The separation mentioned in the title involves a wife who either wants her husband to leave his father, who has Alzheimer’s, and travel with her abroad, or grant her a divorce. He chooses the divorce and the resulting difficulties when he no longer has her help in raising their daughter and taking care of his father lead to tragedy. One could perhaps blame the all the problems on the wife (both he and the daughter certainly want to), but he also has a streak of stubborn pride that makes him difficult to live with. Meanwhile the woman that he is paying (not enough) to take care of his father while he is at work has her own set of problems, including a temperamental husband, her small child, and her advanced pregnancy.  Iran’s paternalistic laws enter into the drama (women must get permission from their husbands to do things), as do religious imperatives.

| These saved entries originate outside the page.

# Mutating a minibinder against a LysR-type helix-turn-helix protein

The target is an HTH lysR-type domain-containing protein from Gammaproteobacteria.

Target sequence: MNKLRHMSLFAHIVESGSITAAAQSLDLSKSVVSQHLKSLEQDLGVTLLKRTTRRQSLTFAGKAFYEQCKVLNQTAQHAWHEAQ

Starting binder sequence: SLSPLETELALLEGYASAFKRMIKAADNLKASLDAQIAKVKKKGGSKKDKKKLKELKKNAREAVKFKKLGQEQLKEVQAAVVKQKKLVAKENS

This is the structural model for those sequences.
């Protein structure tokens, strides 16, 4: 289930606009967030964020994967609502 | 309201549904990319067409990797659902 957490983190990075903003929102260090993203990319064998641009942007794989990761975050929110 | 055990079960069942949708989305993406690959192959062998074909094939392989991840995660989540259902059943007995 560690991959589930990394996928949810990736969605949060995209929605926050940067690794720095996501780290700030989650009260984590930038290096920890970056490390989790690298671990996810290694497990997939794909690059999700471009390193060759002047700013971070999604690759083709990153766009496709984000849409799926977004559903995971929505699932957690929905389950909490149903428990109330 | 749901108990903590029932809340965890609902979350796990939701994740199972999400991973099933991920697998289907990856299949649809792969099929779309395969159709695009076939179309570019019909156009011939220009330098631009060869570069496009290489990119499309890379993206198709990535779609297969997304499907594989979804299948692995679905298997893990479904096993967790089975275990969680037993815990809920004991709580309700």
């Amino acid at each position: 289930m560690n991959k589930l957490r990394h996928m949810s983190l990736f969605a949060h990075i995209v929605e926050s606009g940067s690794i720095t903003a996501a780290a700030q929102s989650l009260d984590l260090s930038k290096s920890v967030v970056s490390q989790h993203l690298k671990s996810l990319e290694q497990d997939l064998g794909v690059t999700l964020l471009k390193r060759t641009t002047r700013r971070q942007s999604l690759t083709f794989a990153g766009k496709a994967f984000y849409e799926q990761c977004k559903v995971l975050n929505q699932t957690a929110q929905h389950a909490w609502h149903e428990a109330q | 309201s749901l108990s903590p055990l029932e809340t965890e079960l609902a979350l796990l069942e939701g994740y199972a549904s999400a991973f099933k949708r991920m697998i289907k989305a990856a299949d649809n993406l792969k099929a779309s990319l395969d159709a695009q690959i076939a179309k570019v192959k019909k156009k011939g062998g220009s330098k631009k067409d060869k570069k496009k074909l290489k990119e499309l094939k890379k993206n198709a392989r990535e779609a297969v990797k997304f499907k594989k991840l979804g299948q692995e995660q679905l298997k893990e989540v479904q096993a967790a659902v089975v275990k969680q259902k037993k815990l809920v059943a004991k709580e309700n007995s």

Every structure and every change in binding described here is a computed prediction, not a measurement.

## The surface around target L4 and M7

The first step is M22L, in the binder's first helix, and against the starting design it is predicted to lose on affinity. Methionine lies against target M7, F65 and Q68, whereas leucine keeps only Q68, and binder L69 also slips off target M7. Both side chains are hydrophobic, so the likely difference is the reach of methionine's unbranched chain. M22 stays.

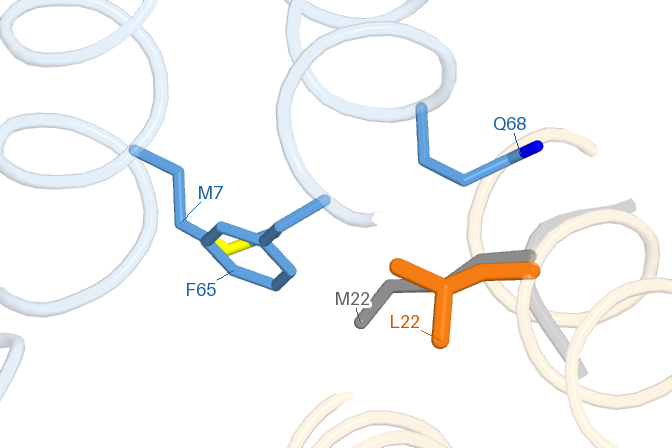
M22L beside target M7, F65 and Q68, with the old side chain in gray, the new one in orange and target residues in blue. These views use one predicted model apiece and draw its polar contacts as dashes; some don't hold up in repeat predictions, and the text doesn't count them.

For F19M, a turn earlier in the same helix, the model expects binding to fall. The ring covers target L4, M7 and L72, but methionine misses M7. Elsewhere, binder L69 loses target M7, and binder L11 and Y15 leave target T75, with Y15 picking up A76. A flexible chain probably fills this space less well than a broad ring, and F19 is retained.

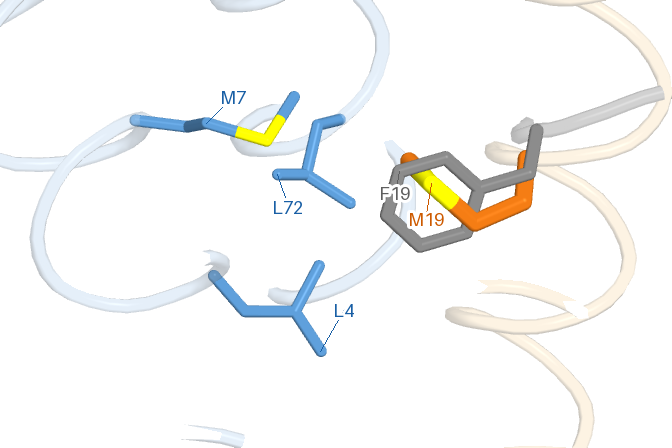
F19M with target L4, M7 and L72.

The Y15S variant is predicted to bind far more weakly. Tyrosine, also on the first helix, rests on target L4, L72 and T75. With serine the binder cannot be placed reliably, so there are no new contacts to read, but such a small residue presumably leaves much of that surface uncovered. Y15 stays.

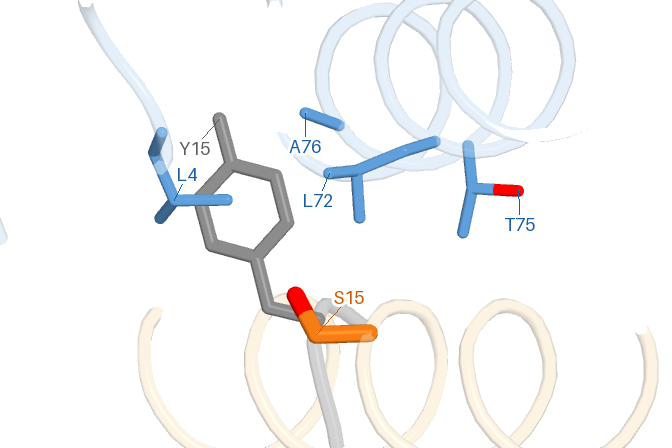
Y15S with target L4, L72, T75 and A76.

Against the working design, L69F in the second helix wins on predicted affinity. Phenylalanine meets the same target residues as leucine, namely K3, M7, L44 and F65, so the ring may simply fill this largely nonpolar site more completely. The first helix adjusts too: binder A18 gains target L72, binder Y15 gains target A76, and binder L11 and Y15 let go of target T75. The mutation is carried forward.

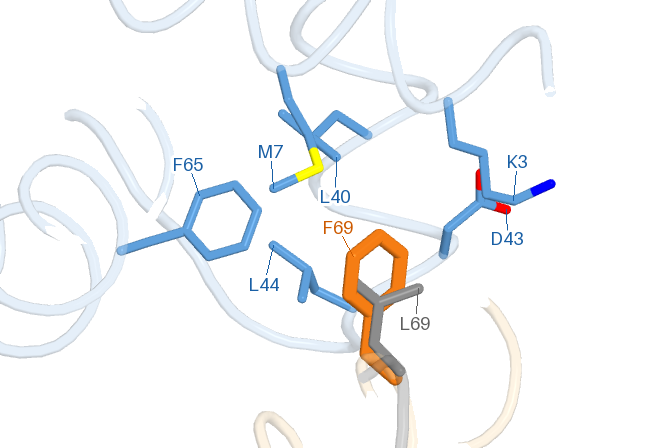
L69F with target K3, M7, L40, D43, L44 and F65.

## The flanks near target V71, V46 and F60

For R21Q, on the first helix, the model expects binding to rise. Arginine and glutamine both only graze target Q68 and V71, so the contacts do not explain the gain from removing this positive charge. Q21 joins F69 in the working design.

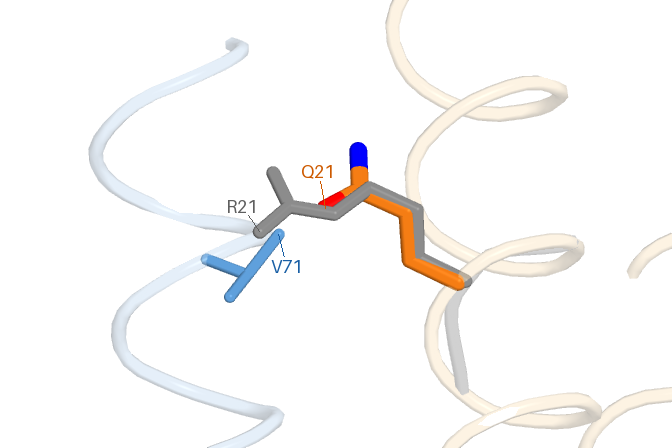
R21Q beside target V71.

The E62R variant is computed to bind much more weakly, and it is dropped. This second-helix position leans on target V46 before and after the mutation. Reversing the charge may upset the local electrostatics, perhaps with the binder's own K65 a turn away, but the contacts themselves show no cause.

Everyone is flawed, no one is entirely honest, a number of the characters break promises and cut moral corners . . . and yet everyone is also presented sympathetically. To quote Jean Renoir from Rules of the Game, “the problem is that everyone has his reasons.” Maybe that is the film’s greatest achievement.

The film is effectively shot documentary cinéma vérité style so that you feel you are present, both in their home and then in the courtroom where everyone ends up. The feeling I had while watching the film may have been like those who first saw Italian neorealist films: a curtain is pulled back from a world that we don’t know much about.  After making certain cultural adjustments, we realize we are watching people very much like ourselves.

The movies, of course, are not real life, and just as Italy argued that it wasn’t like the images in neorealist films, I can image Iranians saying the same about Separation. Nevertheless, what we see is not Green Movement protesters or shouting Mullahs or advocates of an Iranian bomb but simple people trying to keep their bearings in difficult circumstances.

And for that reason alone, it’s nice that the film won the Oscar since more people will be introduced to the culture. Iran is not an abstraction that can be demonized.  Rather, like all countries, it is a collection of people with a vast array of personalities. May we never forget that.